Leave every image out, and print the remaining lines below exactly.
:: EXTRACTED INFORMATION
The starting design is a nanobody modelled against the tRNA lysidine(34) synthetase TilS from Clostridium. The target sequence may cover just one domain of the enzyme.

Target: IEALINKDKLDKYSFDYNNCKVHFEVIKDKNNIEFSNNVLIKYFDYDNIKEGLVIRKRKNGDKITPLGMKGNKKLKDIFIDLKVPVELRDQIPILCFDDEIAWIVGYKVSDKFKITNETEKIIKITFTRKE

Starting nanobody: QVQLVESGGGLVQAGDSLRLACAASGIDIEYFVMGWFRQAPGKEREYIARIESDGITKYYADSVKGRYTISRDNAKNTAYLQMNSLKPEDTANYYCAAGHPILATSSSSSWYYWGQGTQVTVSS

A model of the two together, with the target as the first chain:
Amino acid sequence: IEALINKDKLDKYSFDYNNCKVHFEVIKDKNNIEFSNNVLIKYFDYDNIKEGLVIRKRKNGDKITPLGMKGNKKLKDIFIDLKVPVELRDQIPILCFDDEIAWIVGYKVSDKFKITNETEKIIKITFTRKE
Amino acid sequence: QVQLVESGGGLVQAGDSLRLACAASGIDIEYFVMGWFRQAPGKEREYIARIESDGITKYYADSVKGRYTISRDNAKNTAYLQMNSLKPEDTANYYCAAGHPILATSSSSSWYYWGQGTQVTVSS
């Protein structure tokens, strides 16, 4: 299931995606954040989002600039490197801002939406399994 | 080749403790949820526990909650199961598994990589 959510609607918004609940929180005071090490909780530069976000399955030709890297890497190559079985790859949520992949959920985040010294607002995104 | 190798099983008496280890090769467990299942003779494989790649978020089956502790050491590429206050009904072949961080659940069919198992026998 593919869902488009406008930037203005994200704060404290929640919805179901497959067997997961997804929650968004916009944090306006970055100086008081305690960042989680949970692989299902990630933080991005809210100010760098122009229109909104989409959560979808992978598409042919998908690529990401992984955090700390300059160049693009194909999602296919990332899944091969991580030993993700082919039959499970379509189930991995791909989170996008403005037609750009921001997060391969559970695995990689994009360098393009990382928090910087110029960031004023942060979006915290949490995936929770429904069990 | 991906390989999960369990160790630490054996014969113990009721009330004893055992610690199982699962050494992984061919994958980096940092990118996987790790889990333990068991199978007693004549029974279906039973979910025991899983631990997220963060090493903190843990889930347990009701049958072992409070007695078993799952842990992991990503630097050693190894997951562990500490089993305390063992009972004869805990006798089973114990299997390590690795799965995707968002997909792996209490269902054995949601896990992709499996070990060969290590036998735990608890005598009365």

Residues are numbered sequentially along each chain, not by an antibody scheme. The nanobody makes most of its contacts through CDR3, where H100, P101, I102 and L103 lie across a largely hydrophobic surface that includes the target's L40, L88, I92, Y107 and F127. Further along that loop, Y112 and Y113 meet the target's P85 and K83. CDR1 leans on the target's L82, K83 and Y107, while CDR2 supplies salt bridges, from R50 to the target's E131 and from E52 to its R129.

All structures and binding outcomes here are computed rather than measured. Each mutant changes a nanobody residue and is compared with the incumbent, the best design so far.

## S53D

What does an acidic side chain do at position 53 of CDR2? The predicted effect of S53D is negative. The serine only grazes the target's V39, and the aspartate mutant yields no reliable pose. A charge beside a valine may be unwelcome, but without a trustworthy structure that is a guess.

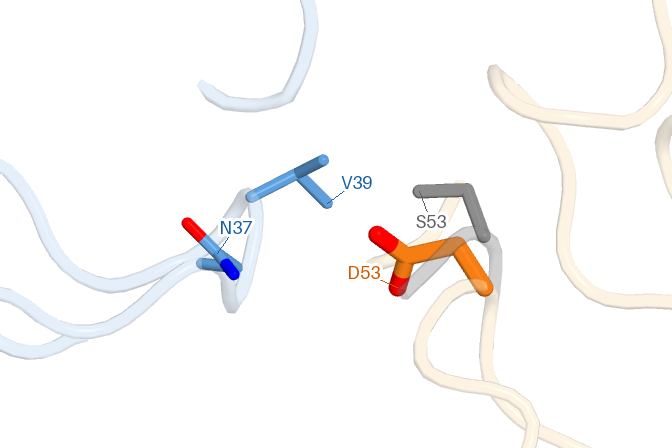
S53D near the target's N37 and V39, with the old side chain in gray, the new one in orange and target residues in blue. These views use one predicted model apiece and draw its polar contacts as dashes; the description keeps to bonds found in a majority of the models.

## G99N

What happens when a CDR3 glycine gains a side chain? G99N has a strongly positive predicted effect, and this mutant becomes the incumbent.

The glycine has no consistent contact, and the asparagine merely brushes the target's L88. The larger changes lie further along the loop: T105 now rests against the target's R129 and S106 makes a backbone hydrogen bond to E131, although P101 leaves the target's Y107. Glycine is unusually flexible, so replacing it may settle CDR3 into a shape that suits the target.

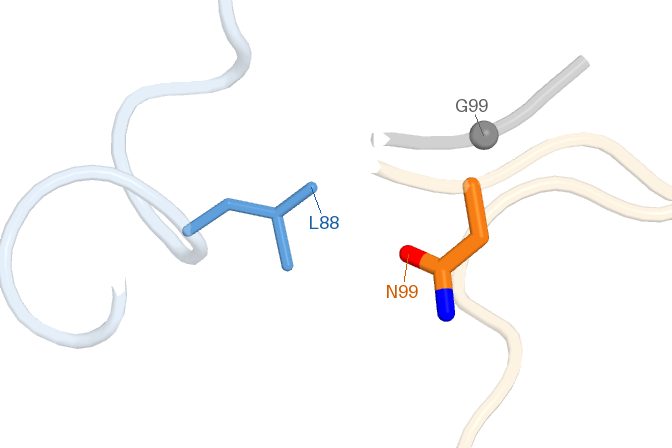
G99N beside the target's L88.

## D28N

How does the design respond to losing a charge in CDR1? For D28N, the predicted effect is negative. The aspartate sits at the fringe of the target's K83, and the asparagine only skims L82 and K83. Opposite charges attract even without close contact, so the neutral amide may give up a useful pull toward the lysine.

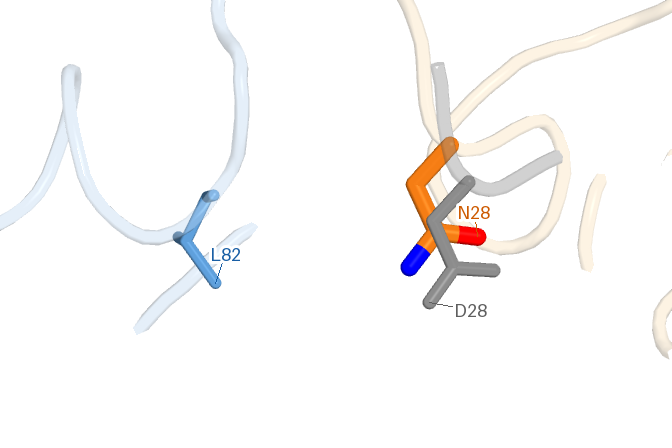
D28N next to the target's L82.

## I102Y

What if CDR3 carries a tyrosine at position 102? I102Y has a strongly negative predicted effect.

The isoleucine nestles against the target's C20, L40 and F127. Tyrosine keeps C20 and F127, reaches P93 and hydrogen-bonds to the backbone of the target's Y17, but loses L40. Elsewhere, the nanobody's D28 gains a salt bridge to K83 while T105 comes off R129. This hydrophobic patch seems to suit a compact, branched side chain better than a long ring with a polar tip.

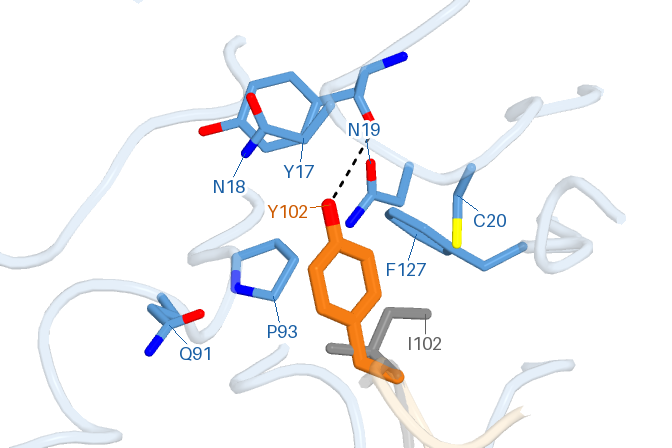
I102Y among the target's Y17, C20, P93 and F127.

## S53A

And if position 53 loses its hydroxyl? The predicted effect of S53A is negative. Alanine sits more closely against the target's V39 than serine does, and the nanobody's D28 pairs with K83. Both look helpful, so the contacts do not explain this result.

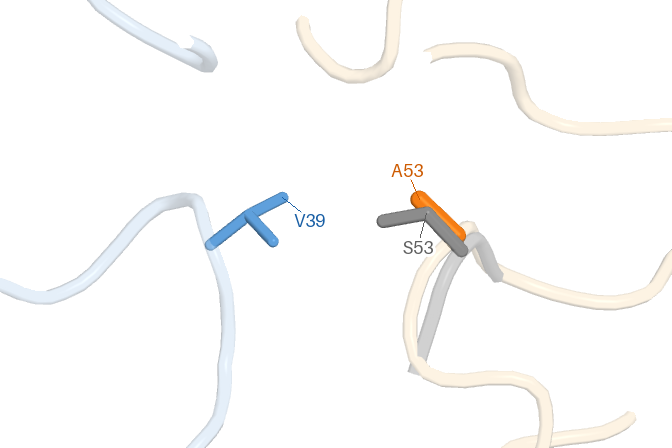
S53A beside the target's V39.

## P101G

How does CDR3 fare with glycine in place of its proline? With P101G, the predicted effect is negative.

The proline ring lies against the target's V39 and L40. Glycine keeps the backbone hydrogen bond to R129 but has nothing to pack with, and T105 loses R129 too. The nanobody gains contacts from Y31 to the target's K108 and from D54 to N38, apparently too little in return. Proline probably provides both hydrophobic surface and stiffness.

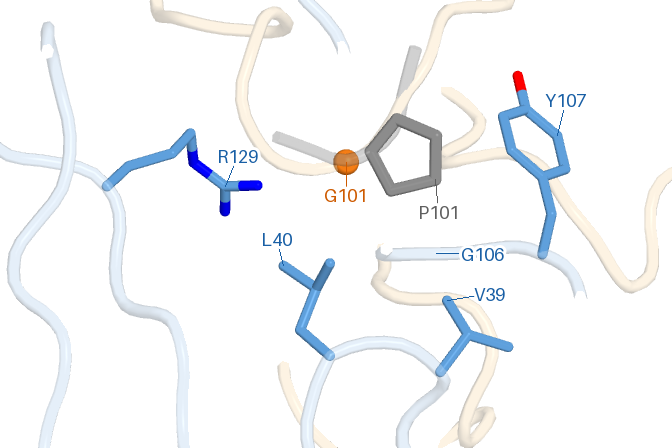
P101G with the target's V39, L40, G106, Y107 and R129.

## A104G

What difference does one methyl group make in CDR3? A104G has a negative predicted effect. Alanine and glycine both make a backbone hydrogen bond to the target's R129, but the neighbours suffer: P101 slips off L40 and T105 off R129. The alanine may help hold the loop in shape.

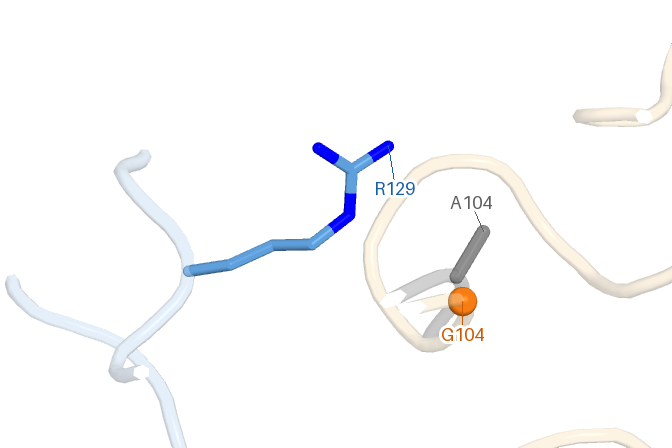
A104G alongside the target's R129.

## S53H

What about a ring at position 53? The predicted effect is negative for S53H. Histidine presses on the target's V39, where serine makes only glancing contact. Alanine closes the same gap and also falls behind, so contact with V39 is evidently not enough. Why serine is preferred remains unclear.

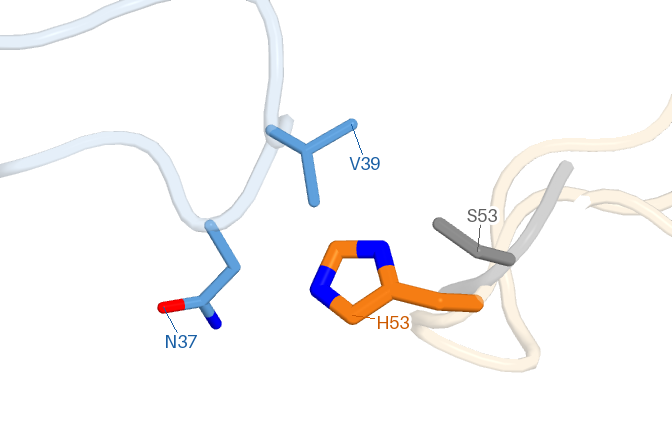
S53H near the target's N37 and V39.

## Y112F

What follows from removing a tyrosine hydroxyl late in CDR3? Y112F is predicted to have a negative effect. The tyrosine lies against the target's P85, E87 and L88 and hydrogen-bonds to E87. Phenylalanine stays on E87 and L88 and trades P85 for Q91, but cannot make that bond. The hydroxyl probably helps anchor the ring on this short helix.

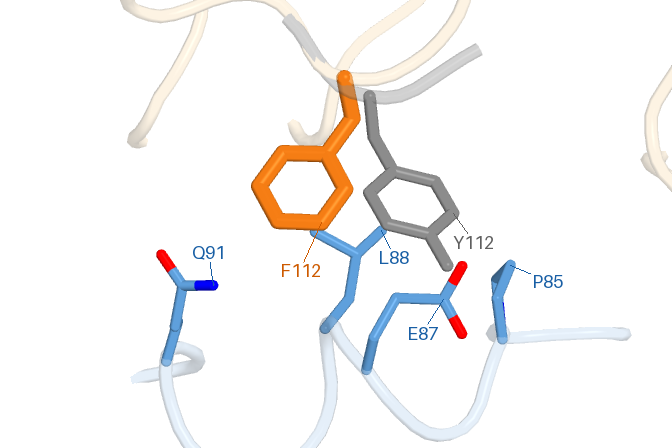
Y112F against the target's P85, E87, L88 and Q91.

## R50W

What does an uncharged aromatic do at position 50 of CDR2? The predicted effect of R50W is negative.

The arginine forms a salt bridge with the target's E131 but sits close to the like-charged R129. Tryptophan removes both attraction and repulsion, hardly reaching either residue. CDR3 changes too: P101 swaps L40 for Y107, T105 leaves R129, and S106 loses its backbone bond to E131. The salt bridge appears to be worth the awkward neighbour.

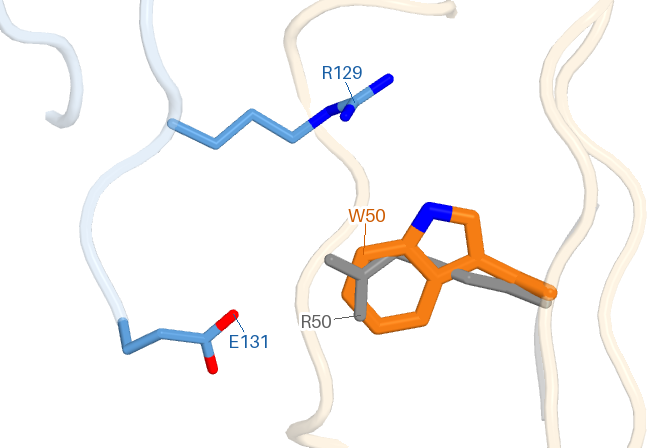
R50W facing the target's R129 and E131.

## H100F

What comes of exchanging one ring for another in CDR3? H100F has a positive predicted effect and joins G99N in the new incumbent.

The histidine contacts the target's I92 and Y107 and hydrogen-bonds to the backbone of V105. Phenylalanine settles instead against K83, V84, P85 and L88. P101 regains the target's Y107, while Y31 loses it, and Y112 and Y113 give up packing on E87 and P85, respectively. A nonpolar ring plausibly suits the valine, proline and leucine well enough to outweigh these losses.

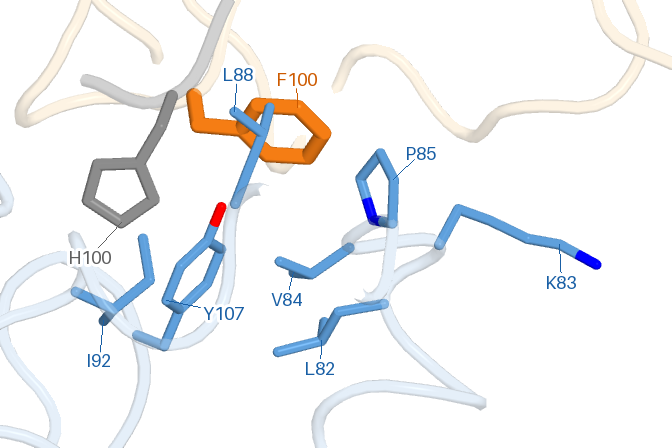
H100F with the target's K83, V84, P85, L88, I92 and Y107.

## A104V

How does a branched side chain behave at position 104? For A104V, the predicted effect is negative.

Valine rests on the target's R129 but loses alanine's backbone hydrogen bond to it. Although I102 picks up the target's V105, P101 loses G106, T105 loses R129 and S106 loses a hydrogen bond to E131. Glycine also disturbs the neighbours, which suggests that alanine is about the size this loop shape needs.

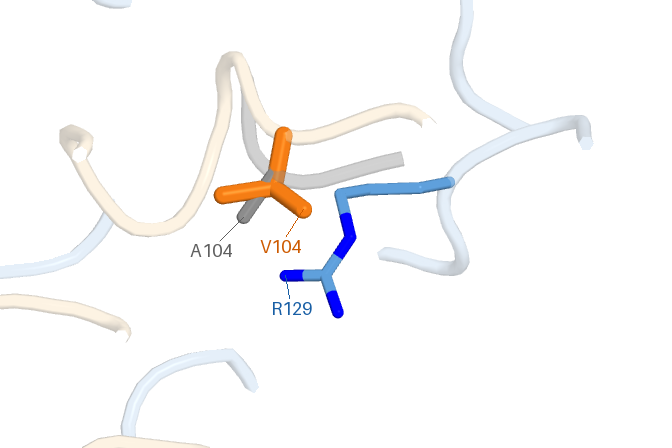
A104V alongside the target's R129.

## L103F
::::
• THE ANSWER:
The starting design is a nanobody modelled against the tRNA lysidine(34) synthetase TilS from Clostridium. The target sequence may cover just one domain of the enzyme.

Target: IEALINKDKLDKYSFDYNNCKVHFEVIKDKNNIEFSNNVLIKYFDYDNIKEGLVIRKRKNGDKITPLGMKGNKKLKDIFIDLKVPVELRDQIPILCFDDEIAWIVGYKVSDKFKITNETEKIIKITFTRKE

Starting nanobody: QVQLVESGGGLVQAGDSLRLACAASGIDIEYFVMGWFRQAPGKEREYIARIESDGITKYYADSVKGRYTISRDNAKNTAYLQMNSLKPEDTANYYCAAGHPILATSSSSSWYYWGQGTQVTVSS

A model of the two together, with the target as the first chain:
Amino acid sequence: IEALINKDKLDKYSFDYNNCKVHFEVIKDKNNIEFSNNVLIKYFDYDNIKEGLVIRKRKNGDKITPLGMKGNKKLKDIFIDLKVPVELRDQIPILCFDDEIAWIVGYKVSDKFKITNETEKIIKITFTRKE
Amino acid sequence: QVQLVESGGGLVQAGDSLRLACAASGIDIEYFVMGWFRQAPGKEREYIARIESDGITKYYADSVKGRYTISRDNAKNTAYLQMNSLKPEDTANYYCAAGHPILATSSSSSWYYWGQGTQVTVSS
């Protein structure tokens, strides 16, 4: 299931995606954040989002600039490197801002939406399994 | 080749403790949820526990909650199961598994990589 959510609607918004609940929180005071090490909780530069976000399955030709890297890497190559079985790859949520992949959920985040010294607002995104 | 190798099983008496280890090769467990299942003779494989790649978020089956502790050491590429206050009904072949961080659940069919198992026998 593919869902488009406008930037203005994200704060404290929640919805179901497959067997997961997804929650968004916009944090306006970055100086008081305690960042989680949970692989299902990630933080991005809210100010760098122009229109909104989409959560979808992978598409042919998908690529990401992984955090700390300059160049693009194909999602296919990332899944091969991580030993993700082919039959499970379509189930991995791909989170996008403005037609750009921001997060391969559970695995990689994009360098393009990382928090910087110029960031004023942060979006915290949490995936929770429904069990 | 991906390989999960369990160790630490054996014969113990009721009330004893055992610690199982699962050494992984061919994958980096940092990118996987790790889990333990068991199978007693004549029974279906039973979910025991899983631990997220963060090493903190843990889930347990009701049958072992409070007695078993799952842990992991990503630097050693190894997951562990500490089993305390063992009972004869805990006798089973114990299997390590690795799965995707968002997909792996209490269902054995949601896990992709499996070990060969290590036998735990608890005598009365």

Residues are numbered sequentially along each chain, not by an antibody scheme. The nanobody makes most of its contacts through CDR3, where H100, P101, I102 and L103 lie across a largely hydrophobic surface that includes the target's L40, L88, I92, Y107 and F127. Further along that loop, Y112 and Y113 meet the target's P85 and K83. CDR1 leans on the target's L82, K83 and Y107, while CDR2 supplies salt bridges, from R50 to the target's E131 and from E52 to its R129.

All structures and binding outcomes here are computed rather than measured. Each mutant changes a nanobody residue and is compared with the incumbent, the best design so far.

## S53D

What does an acidic side chain do at position 53 of CDR2? The predicted effect of S53D is negative. The serine only grazes the target's V39, and the aspartate mutant yields no reliable pose. A charge beside a valine may be unwelcome, but without a trustworthy structure that is a guess.

S53D near the target's N37 and V39, with the old side chain in gray, the new one in orange and target residues in blue. These views use one predicted model apiece and draw its polar contacts as dashes; the description keeps to bonds found in a majority of the models.

## G99N

What happens when a CDR3 glycine gains a side chain? G99N has a strongly positive predicted effect, and this mutant becomes the incumbent.

The glycine has no consistent contact, and the asparagine merely brushes the target's L88. The larger changes lie further along the loop: T105 now rests against the target's R129 and S106 makes a backbone hydrogen bond to E131, although P101 leaves the target's Y107. Glycine is unusually flexible, so replacing it may settle CDR3 into a shape that suits the target.

G99N beside the target's L88.

## D28N

How does the design respond to losing a charge in CDR1? For D28N, the predicted effect is negative. The aspartate sits at the fringe of the target's K83, and the asparagine only skims L82 and K83. Opposite charges attract even without close contact, so the neutral amide may give up a useful pull toward the lysine.

D28N next to the target's L82.

## I102Y

What if CDR3 carries a tyrosine at position 102? I102Y has a strongly negative predicted effect.

The isoleucine nestles against the target's C20, L40 and F127. Tyrosine keeps C20 and F127, reaches P93 and hydrogen-bonds to the backbone of the target's Y17, but loses L40. Elsewhere, the nanobody's D28 gains a salt bridge to K83 while T105 comes off R129. This hydrophobic patch seems to suit a compact, branched side chain better than a long ring with a polar tip.

I102Y among the target's Y17, C20, P93 and F127.

## S53A

And if position 53 loses its hydroxyl? The predicted effect of S53A is negative. Alanine sits more closely against the target's V39 than serine does, and the nanobody's D28 pairs with K83. Both look helpful, so the contacts do not explain this result.

S53A beside the target's V39.

## P101G

How does CDR3 fare with glycine in place of its proline? With P101G, the predicted effect is negative.

The proline ring lies against the target's V39 and L40. Glycine keeps the backbone hydrogen bond to R129 but has nothing to pack with, and T105 loses R129 too. The nanobody gains contacts from Y31 to the target's K108 and from D54 to N38, apparently too little in return. Proline probably provides both hydrophobic surface and stiffness.

P101G with the target's V39, L40, G106, Y107 and R129.

## A104G

What difference does one methyl group make in CDR3? A104G has a negative predicted effect. Alanine and glycine both make a backbone hydrogen bond to the target's R129, but the neighbours suffer: P101 slips off L40 and T105 off R129. The alanine may help hold the loop in shape.

A104G alongside the target's R129.

## S53H

What about a ring at position 53? The predicted effect is negative for S53H. Histidine presses on the target's V39, where serine makes only glancing contact. Alanine closes the same gap and also falls behind, so contact with V39 is evidently not enough. Why serine is preferred remains unclear.

S53H near the target's N37 and V39.

## Y112F

What follows from removing a tyrosine hydroxyl late in CDR3? Y112F is predicted to have a negative effect. The tyrosine lies against the target's P85, E87 and L88 and hydrogen-bonds to E87. Phenylalanine stays on E87 and L88 and trades P85 for Q91, but cannot make that bond. The hydroxyl probably helps anchor the ring on this short helix.

Y112F against the target's P85, E87, L88 and Q91.

## R50W

What does an uncharged aromatic do at position 50 of CDR2? The predicted effect of R50W is negative.

The arginine forms a salt bridge with the target's E131 but sits close to the like-charged R129. Tryptophan removes both attraction and repulsion, hardly reaching either residue. CDR3 changes too: P101 swaps L40 for Y107, T105 leaves R129, and S106 loses its backbone bond to E131. The salt bridge appears to be worth the awkward neighbour.

R50W facing the target's R129 and E131.

## H100F

What comes of exchanging one ring for another in CDR3? H100F has a positive predicted effect and joins G99N in the new incumbent.

The histidine contacts the target's I92 and Y107 and hydrogen-bonds to the backbone of V105. Phenylalanine settles instead against K83, V84, P85 and L88. P101 regains the target's Y107, while Y31 loses it, and Y112 and Y113 give up packing on E87 and P85, respectively. A nonpolar ring plausibly suits the valine, proline and leucine well enough to outweigh these losses.

H100F with the target's K83, V84, P85, L88, I92 and Y107.

## A104V

How does a branched side chain behave at position 104? For A104V, the predicted effect is negative.

Valine rests on the target's R129 but loses alanine's backbone hydrogen bond to it. Although I102 picks up the target's V105, P101 loses G106, T105 loses R129 and S106 loses a hydrogen bond to E131. Glycine also disturbs the neighbours, which suggests that alanine is about the size this loop shape needs.

A104V alongside the target's R129.

## L103F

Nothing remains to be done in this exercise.